--- Extracted data ---
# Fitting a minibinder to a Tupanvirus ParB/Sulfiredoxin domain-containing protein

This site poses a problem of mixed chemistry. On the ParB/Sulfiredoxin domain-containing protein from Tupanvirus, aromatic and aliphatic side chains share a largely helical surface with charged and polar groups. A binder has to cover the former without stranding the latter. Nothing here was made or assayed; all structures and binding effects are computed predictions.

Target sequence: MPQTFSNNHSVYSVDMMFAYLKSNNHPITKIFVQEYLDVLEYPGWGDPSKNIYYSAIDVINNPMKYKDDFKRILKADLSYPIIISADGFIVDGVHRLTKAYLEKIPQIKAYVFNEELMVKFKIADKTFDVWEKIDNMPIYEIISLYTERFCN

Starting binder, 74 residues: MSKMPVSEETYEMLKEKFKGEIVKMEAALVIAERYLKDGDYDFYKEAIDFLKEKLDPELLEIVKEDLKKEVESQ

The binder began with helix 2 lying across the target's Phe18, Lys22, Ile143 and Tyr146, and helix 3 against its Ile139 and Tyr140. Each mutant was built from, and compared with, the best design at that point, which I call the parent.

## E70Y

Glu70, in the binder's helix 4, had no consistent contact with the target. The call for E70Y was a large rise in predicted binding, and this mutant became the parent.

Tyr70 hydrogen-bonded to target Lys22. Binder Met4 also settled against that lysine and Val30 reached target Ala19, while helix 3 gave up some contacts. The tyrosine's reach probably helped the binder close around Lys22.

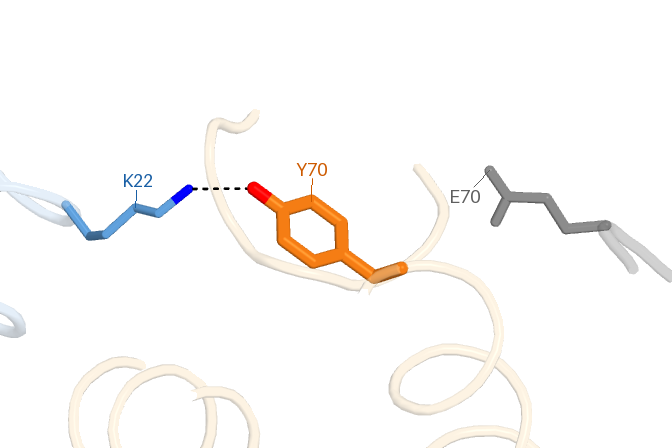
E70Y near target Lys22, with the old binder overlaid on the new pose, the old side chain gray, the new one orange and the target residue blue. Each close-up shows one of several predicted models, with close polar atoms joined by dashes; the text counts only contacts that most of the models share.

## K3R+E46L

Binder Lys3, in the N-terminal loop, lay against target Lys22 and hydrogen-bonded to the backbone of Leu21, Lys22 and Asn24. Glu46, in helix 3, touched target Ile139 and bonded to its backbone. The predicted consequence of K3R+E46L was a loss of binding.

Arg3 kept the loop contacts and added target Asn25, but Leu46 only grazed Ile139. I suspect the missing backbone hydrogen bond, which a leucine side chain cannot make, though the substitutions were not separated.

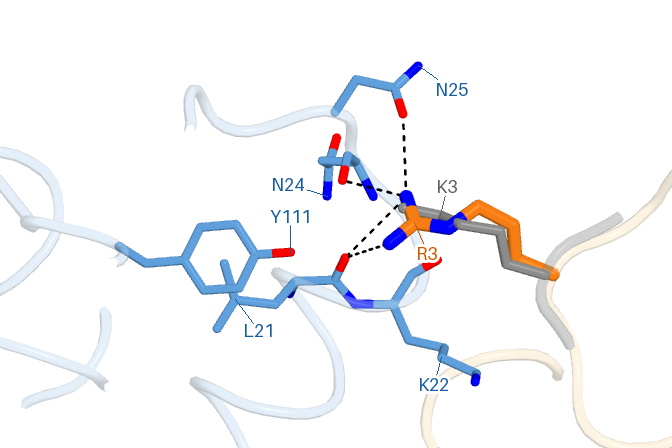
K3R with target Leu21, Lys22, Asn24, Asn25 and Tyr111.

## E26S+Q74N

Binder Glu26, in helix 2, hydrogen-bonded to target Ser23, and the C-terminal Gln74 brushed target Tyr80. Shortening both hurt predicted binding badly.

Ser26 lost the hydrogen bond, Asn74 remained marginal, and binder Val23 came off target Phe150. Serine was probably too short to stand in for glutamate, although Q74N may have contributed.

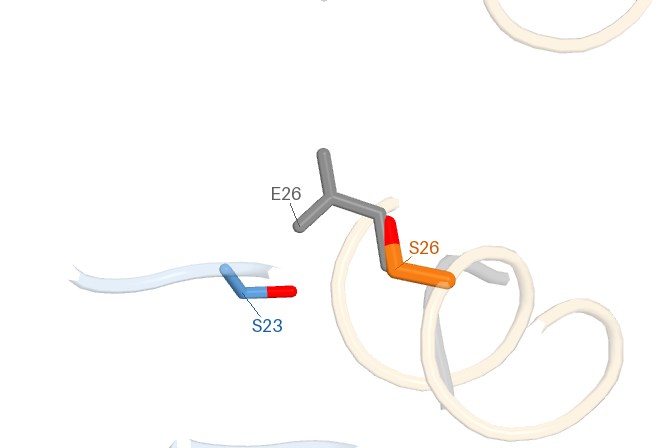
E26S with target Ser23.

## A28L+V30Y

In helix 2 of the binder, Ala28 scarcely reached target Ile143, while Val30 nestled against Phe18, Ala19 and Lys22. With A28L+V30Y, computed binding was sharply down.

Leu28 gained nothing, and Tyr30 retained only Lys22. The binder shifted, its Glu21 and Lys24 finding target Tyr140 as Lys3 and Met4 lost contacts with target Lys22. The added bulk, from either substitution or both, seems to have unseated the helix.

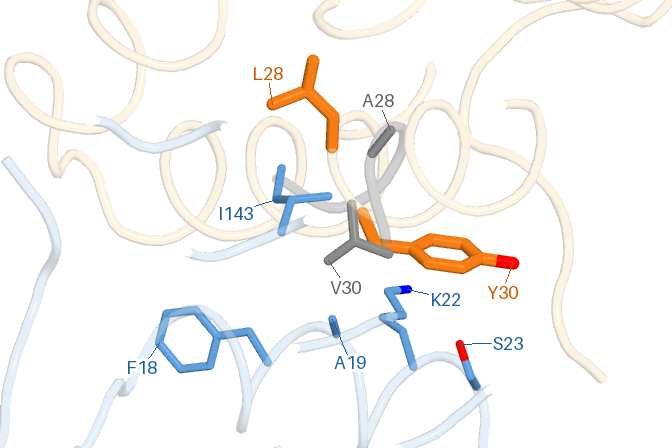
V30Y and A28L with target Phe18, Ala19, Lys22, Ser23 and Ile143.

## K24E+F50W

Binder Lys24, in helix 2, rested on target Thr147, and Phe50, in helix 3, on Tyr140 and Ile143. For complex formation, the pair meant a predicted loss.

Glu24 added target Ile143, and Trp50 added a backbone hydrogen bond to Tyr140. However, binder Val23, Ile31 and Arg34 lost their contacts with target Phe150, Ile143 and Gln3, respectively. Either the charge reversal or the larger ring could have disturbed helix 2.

--- Try it ---
The records, exactly as written but without images, should be returned.

--- Result ---
# Fitting a minibinder to a Tupanvirus ParB/Sulfiredoxin domain-containing protein

This site poses a problem of mixed chemistry. On the ParB/Sulfiredoxin domain-containing protein from Tupanvirus, aromatic and aliphatic side chains share a largely helical surface with charged and polar groups. A binder has to cover the former without stranding the latter. Nothing here was made or assayed; all structures and binding effects are computed predictions.

Target sequence: MPQTFSNNHSVYSVDMMFAYLKSNNHPITKIFVQEYLDVLEYPGWGDPSKNIYYSAIDVINNPMKYKDDFKRILKADLSYPIIISADGFIVDGVHRLTKAYLEKIPQIKAYVFNEELMVKFKIADKTFDVWEKIDNMPIYEIISLYTERFCN

Starting binder, 74 residues: MSKMPVSEETYEMLKEKFKGEIVKMEAALVIAERYLKDGDYDFYKEAIDFLKEKLDPELLEIVKEDLKKEVESQ

The binder began with helix 2 lying across the target's Phe18, Lys22, Ile143 and Tyr146, and helix 3 against its Ile139 and Tyr140. Each mutant was built from, and compared with, the best design at that point, which I call the parent.

## E70Y

Glu70, in the binder's helix 4, had no consistent contact with the target. The call for E70Y was a large rise in predicted binding, and this mutant became the parent.

Tyr70 hydrogen-bonded to target Lys22. Binder Met4 also settled against that lysine and Val30 reached target Ala19, while helix 3 gave up some contacts. The tyrosine's reach probably helped the binder close around Lys22.

E70Y near target Lys22, with the old binder overlaid on the new pose, the old side chain gray, the new one orange and the target residue blue. Each close-up shows one of several predicted models, with close polar atoms joined by dashes; the text counts only contacts that most of the models share.

## K3R+E46L

Binder Lys3, in the N-terminal loop, lay against target Lys22 and hydrogen-bonded to the backbone of Leu21, Lys22 and Asn24. Glu46, in helix 3, touched target Ile139 and bonded to its backbone. The predicted consequence of K3R+E46L was a loss of binding.

Arg3 kept the loop contacts and added target Asn25, but Leu46 only grazed Ile139. I suspect the missing backbone hydrogen bond, which a leucine side chain cannot make, though the substitutions were not separated.

K3R with target Leu21, Lys22, Asn24, Asn25 and Tyr111.

## E26S+Q74N

Binder Glu26, in helix 2, hydrogen-bonded to target Ser23, and the C-terminal Gln74 brushed target Tyr80. Shortening both hurt predicted binding badly.

Ser26 lost the hydrogen bond, Asn74 remained marginal, and binder Val23 came off target Phe150. Serine was probably too short to stand in for glutamate, although Q74N may have contributed.

E26S with target Ser23.

## A28L+V30Y

In helix 2 of the binder, Ala28 scarcely reached target Ile143, while Val30 nestled against Phe18, Ala19 and Lys22. With A28L+V30Y, computed binding was sharply down.

Leu28 gained nothing, and Tyr30 retained only Lys22. The binder shifted, its Glu21 and Lys24 finding target Tyr140 as Lys3 and Met4 lost contacts with target Lys22. The added bulk, from either substitution or both, seems to have unseated the helix.

V30Y and A28L with target Phe18, Ala19, Lys22, Ser23 and Ile143.

## K24E+F50W

Binder Lys24, in helix 2, rested on target Thr147, and Phe50, in helix 3, on Tyr140 and Ile143. For complex formation, the pair meant a predicted loss.

Glu24 added target Ile143, and Trp50 added a backbone hydrogen bond to Tyr140. However, binder Val23, Ile31 and Arg34 lost their contacts with target Phe150, Ile143 and Gln3, respectively. Either the charge reversal or the larger ring could have disturbed helix 2.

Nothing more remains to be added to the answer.